Monitoring and Logging
Monitoring
Amazon ECS provides monitoring capabilities for your containers and clusters through Amazon CloudWatch. You can monitor average and aggregate CPU and memory utilization of running tasks as grouped by task definition, service, or cluster. You can also set CloudWatch alarms to alert you when your containers or clusters need to scale up or down.
Logging
Amazon ECS allows you to record all your Amazon ECS API calls and have the log files delivered to you through Amazon CloudTrail. The recorded information includes the identity of the API caller, the time of the API call, the source IP address of the API caller, the request parameters, and the response elements returned by Amazon ECS. CloudTrail provides you a history of API calls made from the Amazon Web Services Management Console, Amazon Web Services SDKs, and Amazon CLI. It enables security analysis, resource change tracking, and compliance auditing.
Amazon Config
Amazon Config integrates with Amazon ECS to provide you visibility into your configuration of Amazon Web Services resources in your Amazon Web Services account.
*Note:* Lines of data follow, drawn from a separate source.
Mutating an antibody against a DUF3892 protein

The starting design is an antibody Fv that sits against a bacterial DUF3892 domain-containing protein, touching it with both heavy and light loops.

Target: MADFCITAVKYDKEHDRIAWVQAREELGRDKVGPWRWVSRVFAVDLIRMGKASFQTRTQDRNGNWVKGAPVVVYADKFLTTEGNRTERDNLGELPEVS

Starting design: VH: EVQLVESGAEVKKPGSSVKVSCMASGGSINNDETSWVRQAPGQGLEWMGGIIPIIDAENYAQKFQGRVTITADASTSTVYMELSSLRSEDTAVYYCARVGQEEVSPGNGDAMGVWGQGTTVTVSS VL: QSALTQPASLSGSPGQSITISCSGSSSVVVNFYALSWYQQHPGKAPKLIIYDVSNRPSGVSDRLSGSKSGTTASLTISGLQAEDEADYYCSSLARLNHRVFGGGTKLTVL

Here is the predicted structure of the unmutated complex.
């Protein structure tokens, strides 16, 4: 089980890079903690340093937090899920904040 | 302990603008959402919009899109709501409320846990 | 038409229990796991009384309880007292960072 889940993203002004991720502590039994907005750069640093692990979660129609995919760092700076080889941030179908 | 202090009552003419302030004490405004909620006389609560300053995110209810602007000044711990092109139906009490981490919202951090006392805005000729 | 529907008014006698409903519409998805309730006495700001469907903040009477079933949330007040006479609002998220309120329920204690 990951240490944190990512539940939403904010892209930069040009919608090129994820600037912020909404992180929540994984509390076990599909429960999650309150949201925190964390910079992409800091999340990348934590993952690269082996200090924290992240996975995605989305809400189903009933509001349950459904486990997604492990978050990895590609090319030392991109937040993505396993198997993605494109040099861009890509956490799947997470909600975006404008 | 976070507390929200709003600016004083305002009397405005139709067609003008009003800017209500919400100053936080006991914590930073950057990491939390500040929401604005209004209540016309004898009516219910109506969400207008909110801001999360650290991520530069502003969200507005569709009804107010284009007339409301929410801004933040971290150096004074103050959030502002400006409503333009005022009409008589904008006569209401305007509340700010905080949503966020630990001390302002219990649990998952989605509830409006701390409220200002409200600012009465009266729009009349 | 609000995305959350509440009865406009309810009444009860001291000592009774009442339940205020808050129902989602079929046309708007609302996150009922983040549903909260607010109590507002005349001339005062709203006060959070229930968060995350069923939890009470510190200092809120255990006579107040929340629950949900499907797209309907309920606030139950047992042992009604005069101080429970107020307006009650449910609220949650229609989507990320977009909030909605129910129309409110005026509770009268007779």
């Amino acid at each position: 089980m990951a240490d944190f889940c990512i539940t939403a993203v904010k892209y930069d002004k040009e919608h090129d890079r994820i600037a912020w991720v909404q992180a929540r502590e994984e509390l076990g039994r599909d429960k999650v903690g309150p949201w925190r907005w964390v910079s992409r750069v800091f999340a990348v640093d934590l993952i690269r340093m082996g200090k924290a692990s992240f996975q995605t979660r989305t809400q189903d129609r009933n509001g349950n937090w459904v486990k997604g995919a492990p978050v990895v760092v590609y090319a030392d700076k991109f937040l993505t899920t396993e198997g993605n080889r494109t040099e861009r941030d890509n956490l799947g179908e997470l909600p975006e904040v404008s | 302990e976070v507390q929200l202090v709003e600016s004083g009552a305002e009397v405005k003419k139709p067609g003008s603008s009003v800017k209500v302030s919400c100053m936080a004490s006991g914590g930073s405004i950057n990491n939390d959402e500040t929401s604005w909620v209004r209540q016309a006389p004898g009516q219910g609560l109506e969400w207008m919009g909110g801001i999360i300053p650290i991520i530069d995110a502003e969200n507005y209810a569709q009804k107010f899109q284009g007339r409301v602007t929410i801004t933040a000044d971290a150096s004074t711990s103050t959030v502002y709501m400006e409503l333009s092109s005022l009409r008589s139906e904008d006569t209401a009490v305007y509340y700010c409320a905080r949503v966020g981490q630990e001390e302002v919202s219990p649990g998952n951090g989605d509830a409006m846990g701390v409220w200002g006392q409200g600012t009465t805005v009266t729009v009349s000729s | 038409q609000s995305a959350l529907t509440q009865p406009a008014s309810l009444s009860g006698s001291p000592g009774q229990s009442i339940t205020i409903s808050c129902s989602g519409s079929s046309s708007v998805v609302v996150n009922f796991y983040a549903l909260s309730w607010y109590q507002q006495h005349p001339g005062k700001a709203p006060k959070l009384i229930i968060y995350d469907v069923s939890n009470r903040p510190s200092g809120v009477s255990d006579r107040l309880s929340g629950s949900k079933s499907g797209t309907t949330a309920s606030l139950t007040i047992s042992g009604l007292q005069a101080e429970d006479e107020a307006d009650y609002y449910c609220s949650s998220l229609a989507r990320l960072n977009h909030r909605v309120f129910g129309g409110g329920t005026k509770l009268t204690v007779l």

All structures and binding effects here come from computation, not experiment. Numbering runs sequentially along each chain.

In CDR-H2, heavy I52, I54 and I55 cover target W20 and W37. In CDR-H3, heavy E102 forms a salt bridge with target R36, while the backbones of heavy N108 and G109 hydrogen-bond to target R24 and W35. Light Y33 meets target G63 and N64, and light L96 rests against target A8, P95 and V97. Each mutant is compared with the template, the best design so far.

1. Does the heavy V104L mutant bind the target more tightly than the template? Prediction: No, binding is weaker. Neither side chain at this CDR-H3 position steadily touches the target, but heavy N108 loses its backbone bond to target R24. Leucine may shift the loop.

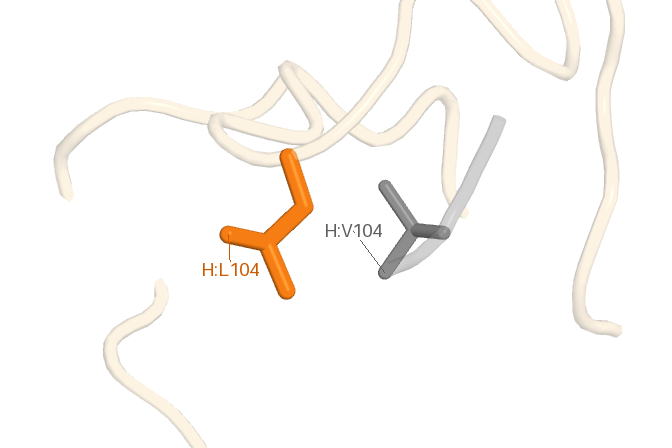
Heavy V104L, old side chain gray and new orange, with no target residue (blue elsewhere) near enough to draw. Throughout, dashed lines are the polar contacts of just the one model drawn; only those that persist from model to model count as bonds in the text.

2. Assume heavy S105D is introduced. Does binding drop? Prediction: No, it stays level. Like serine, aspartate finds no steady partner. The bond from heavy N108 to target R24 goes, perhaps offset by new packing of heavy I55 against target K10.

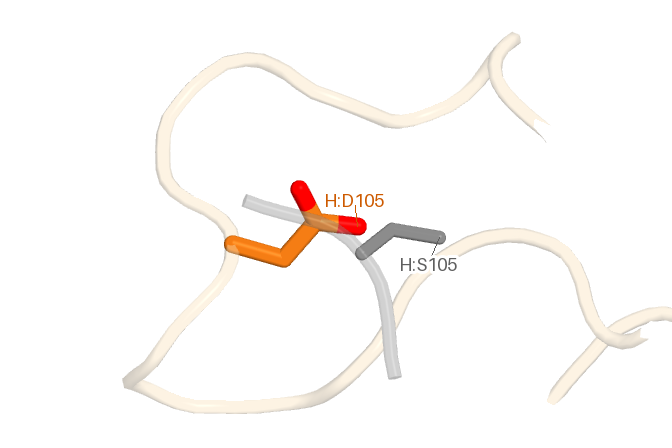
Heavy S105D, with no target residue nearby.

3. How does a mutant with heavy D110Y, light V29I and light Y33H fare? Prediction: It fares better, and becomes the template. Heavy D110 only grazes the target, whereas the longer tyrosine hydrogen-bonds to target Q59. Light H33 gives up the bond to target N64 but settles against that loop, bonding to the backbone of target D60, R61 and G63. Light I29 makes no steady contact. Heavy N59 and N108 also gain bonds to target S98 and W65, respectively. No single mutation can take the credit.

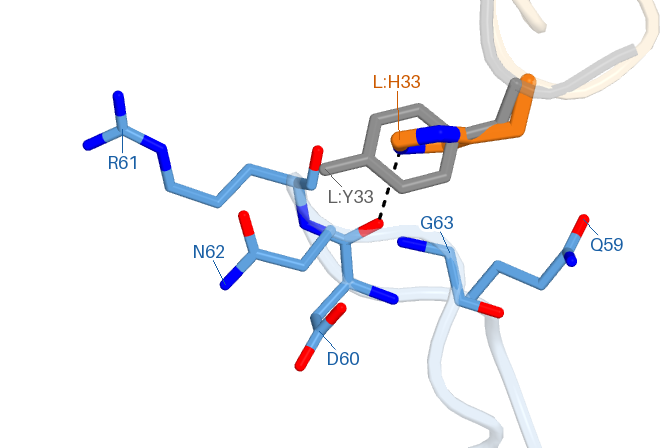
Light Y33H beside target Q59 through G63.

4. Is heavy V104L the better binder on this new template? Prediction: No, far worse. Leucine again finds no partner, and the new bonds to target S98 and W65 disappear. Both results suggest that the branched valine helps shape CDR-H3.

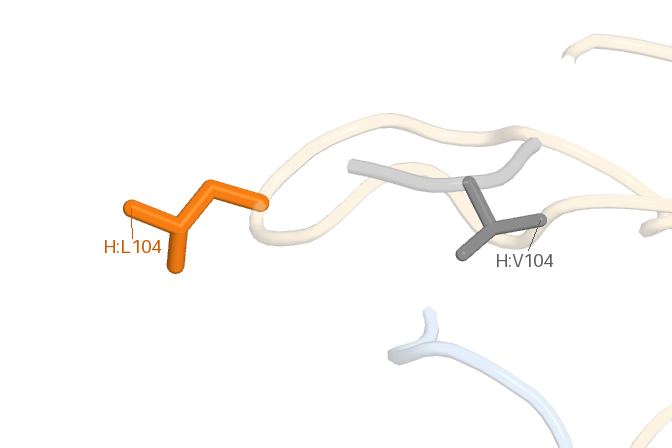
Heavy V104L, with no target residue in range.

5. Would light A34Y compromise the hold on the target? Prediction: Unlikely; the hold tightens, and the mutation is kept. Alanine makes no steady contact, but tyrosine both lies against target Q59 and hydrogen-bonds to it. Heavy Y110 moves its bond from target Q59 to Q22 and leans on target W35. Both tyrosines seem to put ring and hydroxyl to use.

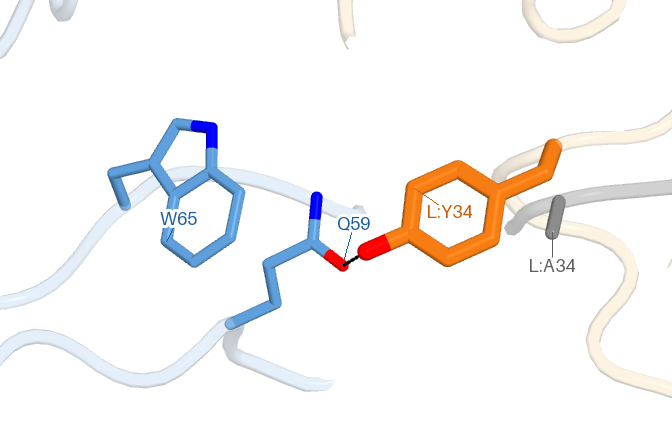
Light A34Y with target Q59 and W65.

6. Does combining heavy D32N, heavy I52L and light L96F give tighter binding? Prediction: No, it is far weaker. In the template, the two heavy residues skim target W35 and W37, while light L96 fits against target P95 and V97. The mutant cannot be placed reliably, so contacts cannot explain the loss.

Amazon Config allows you to monitor and track how resources were configured, how they relate to one another, and how the configurations and relationships change over time. Amazon Config enables you to simplify compliance and security, operational troubleshooting, and resource administration.
Intended Usage and Restrictions
Your use of this service is subject to the Amazon Web Services Customer Agreement.